## [Exercise instructions]
Look through the records and copy each line that has "where" in it.

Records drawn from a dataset
━━━

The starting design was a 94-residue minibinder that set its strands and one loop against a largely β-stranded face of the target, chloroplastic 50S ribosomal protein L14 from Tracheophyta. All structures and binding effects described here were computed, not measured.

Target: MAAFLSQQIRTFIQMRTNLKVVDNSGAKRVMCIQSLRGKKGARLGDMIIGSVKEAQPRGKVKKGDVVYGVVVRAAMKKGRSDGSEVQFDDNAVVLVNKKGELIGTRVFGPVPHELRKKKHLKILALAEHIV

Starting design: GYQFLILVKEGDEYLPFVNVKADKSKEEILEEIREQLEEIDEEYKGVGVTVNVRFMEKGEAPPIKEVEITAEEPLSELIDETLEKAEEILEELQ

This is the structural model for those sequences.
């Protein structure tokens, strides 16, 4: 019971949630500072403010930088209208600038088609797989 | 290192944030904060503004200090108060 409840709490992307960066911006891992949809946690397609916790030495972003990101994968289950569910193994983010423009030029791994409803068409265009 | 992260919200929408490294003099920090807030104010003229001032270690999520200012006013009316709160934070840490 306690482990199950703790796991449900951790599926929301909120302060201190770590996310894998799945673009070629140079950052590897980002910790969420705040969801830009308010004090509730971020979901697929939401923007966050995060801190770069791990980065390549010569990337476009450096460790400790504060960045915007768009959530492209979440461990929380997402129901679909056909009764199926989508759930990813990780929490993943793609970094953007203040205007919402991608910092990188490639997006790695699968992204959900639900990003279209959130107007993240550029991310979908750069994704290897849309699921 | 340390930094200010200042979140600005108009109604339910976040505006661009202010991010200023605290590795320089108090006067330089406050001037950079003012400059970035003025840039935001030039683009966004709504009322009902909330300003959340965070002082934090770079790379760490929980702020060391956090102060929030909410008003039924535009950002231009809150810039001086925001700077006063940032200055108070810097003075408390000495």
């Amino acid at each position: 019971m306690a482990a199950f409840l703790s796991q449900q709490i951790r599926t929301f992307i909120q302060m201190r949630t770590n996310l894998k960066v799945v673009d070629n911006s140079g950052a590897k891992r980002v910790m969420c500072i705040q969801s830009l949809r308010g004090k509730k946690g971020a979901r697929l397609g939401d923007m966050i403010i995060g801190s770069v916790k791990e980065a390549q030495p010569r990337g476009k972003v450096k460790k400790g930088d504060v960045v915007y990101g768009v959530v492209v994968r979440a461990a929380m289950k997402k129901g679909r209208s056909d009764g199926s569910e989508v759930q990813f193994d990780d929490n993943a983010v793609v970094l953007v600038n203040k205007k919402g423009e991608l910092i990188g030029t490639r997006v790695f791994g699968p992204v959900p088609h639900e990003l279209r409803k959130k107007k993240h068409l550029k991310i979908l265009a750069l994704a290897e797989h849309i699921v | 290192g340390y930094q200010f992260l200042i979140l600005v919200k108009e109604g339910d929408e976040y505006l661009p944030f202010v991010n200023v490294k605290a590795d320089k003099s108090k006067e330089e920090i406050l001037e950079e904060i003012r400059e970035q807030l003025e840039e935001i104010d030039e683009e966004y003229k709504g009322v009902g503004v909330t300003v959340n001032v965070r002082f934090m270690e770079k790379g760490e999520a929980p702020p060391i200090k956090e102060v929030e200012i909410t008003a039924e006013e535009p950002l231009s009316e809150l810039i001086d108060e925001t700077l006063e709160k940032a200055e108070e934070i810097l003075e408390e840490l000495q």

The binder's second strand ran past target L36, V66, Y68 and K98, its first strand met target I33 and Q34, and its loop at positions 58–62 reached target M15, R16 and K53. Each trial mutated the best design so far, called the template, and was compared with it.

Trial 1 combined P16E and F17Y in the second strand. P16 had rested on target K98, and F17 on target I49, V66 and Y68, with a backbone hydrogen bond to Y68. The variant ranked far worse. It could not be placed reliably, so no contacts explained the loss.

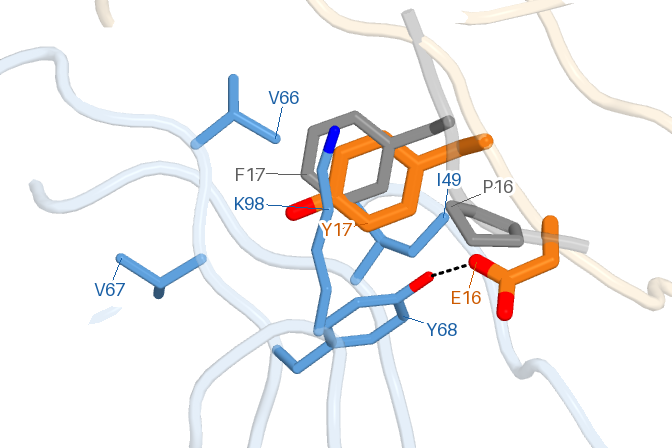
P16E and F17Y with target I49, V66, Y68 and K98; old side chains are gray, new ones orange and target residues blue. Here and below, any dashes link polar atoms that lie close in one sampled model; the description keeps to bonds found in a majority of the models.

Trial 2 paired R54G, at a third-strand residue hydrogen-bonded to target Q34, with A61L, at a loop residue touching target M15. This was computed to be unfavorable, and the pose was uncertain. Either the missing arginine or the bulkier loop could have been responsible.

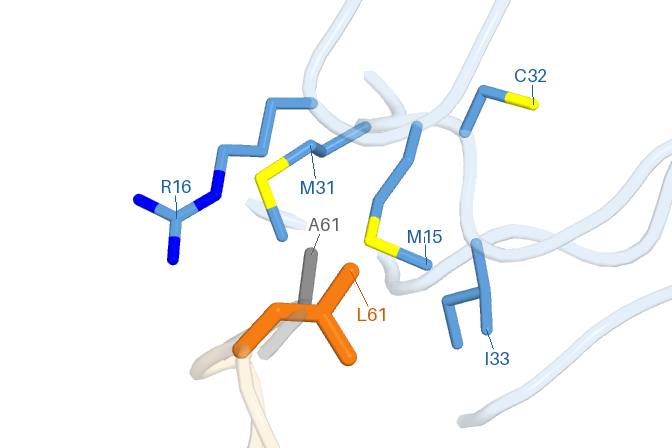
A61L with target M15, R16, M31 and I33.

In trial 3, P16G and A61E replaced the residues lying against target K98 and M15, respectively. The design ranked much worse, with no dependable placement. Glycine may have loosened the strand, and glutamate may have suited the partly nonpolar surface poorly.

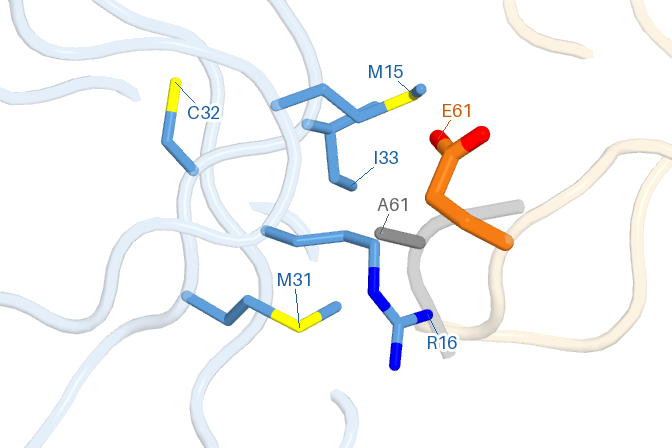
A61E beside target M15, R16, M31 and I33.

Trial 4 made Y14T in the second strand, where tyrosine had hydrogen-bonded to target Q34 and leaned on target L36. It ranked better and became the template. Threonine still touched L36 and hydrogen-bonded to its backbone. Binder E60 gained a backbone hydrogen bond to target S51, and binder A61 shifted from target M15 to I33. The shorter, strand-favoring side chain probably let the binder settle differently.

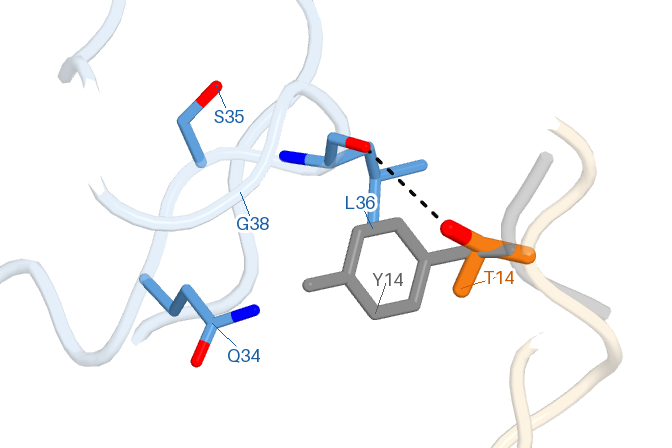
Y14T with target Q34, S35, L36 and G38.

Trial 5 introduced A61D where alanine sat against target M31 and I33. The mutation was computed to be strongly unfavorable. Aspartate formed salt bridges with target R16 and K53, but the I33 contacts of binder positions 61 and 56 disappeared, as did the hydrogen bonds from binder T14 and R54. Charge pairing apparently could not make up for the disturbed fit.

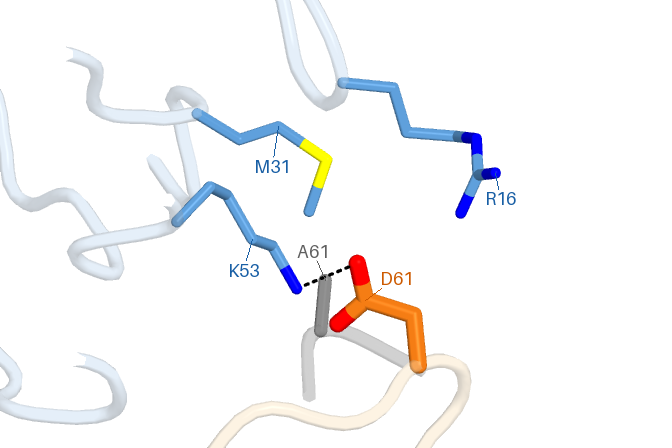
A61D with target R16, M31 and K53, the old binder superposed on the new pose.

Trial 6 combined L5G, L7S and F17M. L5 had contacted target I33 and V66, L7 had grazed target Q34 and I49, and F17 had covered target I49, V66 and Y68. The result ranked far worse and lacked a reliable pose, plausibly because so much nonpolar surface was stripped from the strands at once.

━━━

## [Exercise result]
Trial 4 made Y14T in the second strand, where tyrosine had hydrogen-bonded to target Q34 and leaned on target L36. It ranked better and became the template. Threonine still touched L36 and hydrogen-bonded to its backbone. Binder E60 gained a backbone hydrogen bond to target S51, and binder A61 shifted from target M15 to I33. The shorter, strand-favoring side chain probably let the binder settle differently.
Trial 5 introduced A61D where alanine sat against target M31 and I33. The mutation was computed to be strongly unfavorable. Aspartate formed salt bridges with target R16 and K53, but the I33 contacts of binder positions 61 and 56 disappeared, as did the hydrogen bonds from binder T14 and R54. Charge pairing apparently could not make up for the disturbed fit.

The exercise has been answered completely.